(Extracted data entries)
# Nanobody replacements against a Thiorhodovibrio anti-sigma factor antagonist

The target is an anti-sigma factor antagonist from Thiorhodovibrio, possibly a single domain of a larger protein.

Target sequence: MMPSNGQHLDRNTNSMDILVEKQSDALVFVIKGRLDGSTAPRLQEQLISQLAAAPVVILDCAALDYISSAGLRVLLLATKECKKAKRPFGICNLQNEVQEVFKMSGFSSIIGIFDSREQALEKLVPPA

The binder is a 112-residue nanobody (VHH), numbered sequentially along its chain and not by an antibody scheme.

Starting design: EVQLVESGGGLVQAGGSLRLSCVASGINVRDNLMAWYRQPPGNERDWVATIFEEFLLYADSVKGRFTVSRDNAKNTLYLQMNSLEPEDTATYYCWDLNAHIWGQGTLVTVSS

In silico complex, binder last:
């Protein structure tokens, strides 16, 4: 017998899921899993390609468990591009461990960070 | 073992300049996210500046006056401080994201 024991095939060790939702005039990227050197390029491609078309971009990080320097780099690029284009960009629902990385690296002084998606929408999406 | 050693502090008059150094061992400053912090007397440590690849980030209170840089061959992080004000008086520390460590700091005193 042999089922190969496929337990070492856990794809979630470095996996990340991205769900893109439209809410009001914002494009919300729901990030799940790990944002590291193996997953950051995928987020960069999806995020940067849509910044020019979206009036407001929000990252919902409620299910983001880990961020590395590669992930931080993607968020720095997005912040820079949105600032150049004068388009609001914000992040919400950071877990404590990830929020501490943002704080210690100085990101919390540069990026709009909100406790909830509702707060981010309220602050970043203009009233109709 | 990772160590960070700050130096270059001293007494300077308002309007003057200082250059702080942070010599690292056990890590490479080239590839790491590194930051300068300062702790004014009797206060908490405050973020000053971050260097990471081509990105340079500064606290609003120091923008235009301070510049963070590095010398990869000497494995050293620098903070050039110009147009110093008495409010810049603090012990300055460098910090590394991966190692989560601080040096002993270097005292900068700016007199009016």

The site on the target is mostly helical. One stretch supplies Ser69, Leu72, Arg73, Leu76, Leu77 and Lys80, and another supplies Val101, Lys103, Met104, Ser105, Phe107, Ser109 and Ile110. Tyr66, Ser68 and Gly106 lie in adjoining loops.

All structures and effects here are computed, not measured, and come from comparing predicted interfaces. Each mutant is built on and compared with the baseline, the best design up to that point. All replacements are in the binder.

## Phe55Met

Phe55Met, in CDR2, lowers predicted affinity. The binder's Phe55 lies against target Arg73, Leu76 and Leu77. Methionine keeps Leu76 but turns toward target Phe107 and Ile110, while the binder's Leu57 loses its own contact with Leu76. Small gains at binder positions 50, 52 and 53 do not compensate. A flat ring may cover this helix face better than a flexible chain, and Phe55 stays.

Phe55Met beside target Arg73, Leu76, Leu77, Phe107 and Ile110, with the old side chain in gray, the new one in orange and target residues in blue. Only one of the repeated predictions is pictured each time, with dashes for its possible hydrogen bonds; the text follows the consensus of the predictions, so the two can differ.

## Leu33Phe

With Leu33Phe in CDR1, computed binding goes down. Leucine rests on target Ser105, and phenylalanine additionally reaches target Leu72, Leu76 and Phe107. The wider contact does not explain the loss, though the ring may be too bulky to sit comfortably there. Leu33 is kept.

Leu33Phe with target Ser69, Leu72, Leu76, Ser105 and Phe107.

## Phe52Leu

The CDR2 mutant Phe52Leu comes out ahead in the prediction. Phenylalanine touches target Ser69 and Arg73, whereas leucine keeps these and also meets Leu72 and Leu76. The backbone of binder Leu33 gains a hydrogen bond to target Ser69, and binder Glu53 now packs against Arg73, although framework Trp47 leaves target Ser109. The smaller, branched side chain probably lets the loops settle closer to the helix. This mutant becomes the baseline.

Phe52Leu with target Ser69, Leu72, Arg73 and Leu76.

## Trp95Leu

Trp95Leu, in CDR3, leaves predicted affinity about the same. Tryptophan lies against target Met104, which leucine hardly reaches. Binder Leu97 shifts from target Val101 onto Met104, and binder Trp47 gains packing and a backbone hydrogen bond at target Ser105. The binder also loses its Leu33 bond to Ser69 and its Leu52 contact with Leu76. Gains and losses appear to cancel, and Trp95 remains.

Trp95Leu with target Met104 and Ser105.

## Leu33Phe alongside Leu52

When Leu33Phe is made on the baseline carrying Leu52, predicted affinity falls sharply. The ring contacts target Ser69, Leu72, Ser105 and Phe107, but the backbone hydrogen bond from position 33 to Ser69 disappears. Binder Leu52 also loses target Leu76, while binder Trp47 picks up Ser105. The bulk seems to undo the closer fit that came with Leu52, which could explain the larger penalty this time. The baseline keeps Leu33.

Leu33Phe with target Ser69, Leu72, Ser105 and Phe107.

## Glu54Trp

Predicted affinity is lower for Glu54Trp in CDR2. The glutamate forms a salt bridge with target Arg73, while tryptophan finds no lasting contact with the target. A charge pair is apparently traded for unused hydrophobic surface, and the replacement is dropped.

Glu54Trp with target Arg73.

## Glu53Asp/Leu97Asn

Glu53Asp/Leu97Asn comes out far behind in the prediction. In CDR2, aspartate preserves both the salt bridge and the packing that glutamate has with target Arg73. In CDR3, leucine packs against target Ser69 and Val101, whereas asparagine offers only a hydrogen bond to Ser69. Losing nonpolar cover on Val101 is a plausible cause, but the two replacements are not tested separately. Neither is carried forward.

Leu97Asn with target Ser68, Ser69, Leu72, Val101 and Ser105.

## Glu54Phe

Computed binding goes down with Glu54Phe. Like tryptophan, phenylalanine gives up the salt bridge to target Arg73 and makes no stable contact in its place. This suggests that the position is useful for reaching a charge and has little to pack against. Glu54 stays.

Work required:
Repeat the entries above verbatim.

Solved problem:
# Nanobody replacements against a Thiorhodovibrio anti-sigma factor antagonist

The target is an anti-sigma factor antagonist from Thiorhodovibrio, possibly a single domain of a larger protein.

Target sequence: MMPSNGQHLDRNTNSMDILVEKQSDALVFVIKGRLDGSTAPRLQEQLISQLAAAPVVILDCAALDYISSAGLRVLLLATKECKKAKRPFGICNLQNEVQEVFKMSGFSSIIGIFDSREQALEKLVPPA

The binder is a 112-residue nanobody (VHH), numbered sequentially along its chain and not by an antibody scheme.

Starting design: EVQLVESGGGLVQAGGSLRLSCVASGINVRDNLMAWYRQPPGNERDWVATIFEEFLLYADSVKGRFTVSRDNAKNTLYLQMNSLEPEDTATYYCWDLNAHIWGQGTLVTVSS

In silico complex, binder last:
């Protein structure tokens, strides 16, 4: 017998899921899993390609468990591009461990960070 | 073992300049996210500046006056401080994201 024991095939060790939702005039990227050197390029491609078309971009990080320097780099690029284009960009629902990385690296002084998606929408999406 | 050693502090008059150094061992400053912090007397440590690849980030209170840089061959992080004000008086520390460590700091005193 042999089922190969496929337990070492856990794809979630470095996996990340991205769900893109439209809410009001914002494009919300729901990030799940790990944002590291193996997953950051995928987020960069999806995020940067849509910044020019979206009036407001929000990252919902409620299910983001880990961020590395590669992930931080993607968020720095997005912040820079949105600032150049004068388009609001914000992040919400950071877990404590990830929020501490943002704080210690100085990101919390540069990026709009909100406790909830509702707060981010309220602050970043203009009233109709 | 990772160590960070700050130096270059001293007494300077308002309007003057200082250059702080942070010599690292056990890590490479080239590839790491590194930051300068300062702790004014009797206060908490405050973020000053971050260097990471081509990105340079500064606290609003120091923008235009301070510049963070590095010398990869000497494995050293620098903070050039110009147009110093008495409010810049603090012990300055460098910090590394991966190692989560601080040096002993270097005292900068700016007199009016």

The site on the target is mostly helical. One stretch supplies Ser69, Leu72, Arg73, Leu76, Leu77 and Lys80, and another supplies Val101, Lys103, Met104, Ser105, Phe107, Ser109 and Ile110. Tyr66, Ser68 and Gly106 lie in adjoining loops.

All structures and effects here are computed, not measured, and come from comparing predicted interfaces. Each mutant is built on and compared with the baseline, the best design up to that point. All replacements are in the binder.

## Phe55Met

Phe55Met, in CDR2, lowers predicted affinity. The binder's Phe55 lies against target Arg73, Leu76 and Leu77. Methionine keeps Leu76 but turns toward target Phe107 and Ile110, while the binder's Leu57 loses its own contact with Leu76. Small gains at binder positions 50, 52 and 53 do not compensate. A flat ring may cover this helix face better than a flexible chain, and Phe55 stays.

Phe55Met beside target Arg73, Leu76, Leu77, Phe107 and Ile110, with the old side chain in gray, the new one in orange and target residues in blue. Only one of the repeated predictions is pictured each time, with dashes for its possible hydrogen bonds; the text follows the consensus of the predictions, so the two can differ.

## Leu33Phe

With Leu33Phe in CDR1, computed binding goes down. Leucine rests on target Ser105, and phenylalanine additionally reaches target Leu72, Leu76 and Phe107. The wider contact does not explain the loss, though the ring may be too bulky to sit comfortably there. Leu33 is kept.

Leu33Phe with target Ser69, Leu72, Leu76, Ser105 and Phe107.

## Phe52Leu

The CDR2 mutant Phe52Leu comes out ahead in the prediction. Phenylalanine touches target Ser69 and Arg73, whereas leucine keeps these and also meets Leu72 and Leu76. The backbone of binder Leu33 gains a hydrogen bond to target Ser69, and binder Glu53 now packs against Arg73, although framework Trp47 leaves target Ser109. The smaller, branched side chain probably lets the loops settle closer to the helix. This mutant becomes the baseline.

Phe52Leu with target Ser69, Leu72, Arg73 and Leu76.

## Trp95Leu

Trp95Leu, in CDR3, leaves predicted affinity about the same. Tryptophan lies against target Met104, which leucine hardly reaches. Binder Leu97 shifts from target Val101 onto Met104, and binder Trp47 gains packing and a backbone hydrogen bond at target Ser105. The binder also loses its Leu33 bond to Ser69 and its Leu52 contact with Leu76. Gains and losses appear to cancel, and Trp95 remains.

Trp95Leu with target Met104 and Ser105.

## Leu33Phe alongside Leu52

When Leu33Phe is made on the baseline carrying Leu52, predicted affinity falls sharply. The ring contacts target Ser69, Leu72, Ser105 and Phe107, but the backbone hydrogen bond from position 33 to Ser69 disappears. Binder Leu52 also loses target Leu76, while binder Trp47 picks up Ser105. The bulk seems to undo the closer fit that came with Leu52, which could explain the larger penalty this time. The baseline keeps Leu33.

Leu33Phe with target Ser69, Leu72, Ser105 and Phe107.

## Glu54Trp

Predicted affinity is lower for Glu54Trp in CDR2. The glutamate forms a salt bridge with target Arg73, while tryptophan finds no lasting contact with the target. A charge pair is apparently traded for unused hydrophobic surface, and the replacement is dropped.

Glu54Trp with target Arg73.

## Glu53Asp/Leu97Asn

Glu53Asp/Leu97Asn comes out far behind in the prediction. In CDR2, aspartate preserves both the salt bridge and the packing that glutamate has with target Arg73. In CDR3, leucine packs against target Ser69 and Val101, whereas asparagine offers only a hydrogen bond to Ser69. Losing nonpolar cover on Val101 is a plausible cause, but the two replacements are not tested separately. Neither is carried forward.

Leu97Asn with target Ser68, Ser69, Leu72, Val101 and Ser105.

## Glu54Phe

Computed binding goes down with Glu54Phe. Like tryptophan, phenylalanine gives up the salt bridge to target Arg73 and makes no stable contact in its place. This suggests that the position is useful for reaching a charge and has little to pack against. Glu54 stays.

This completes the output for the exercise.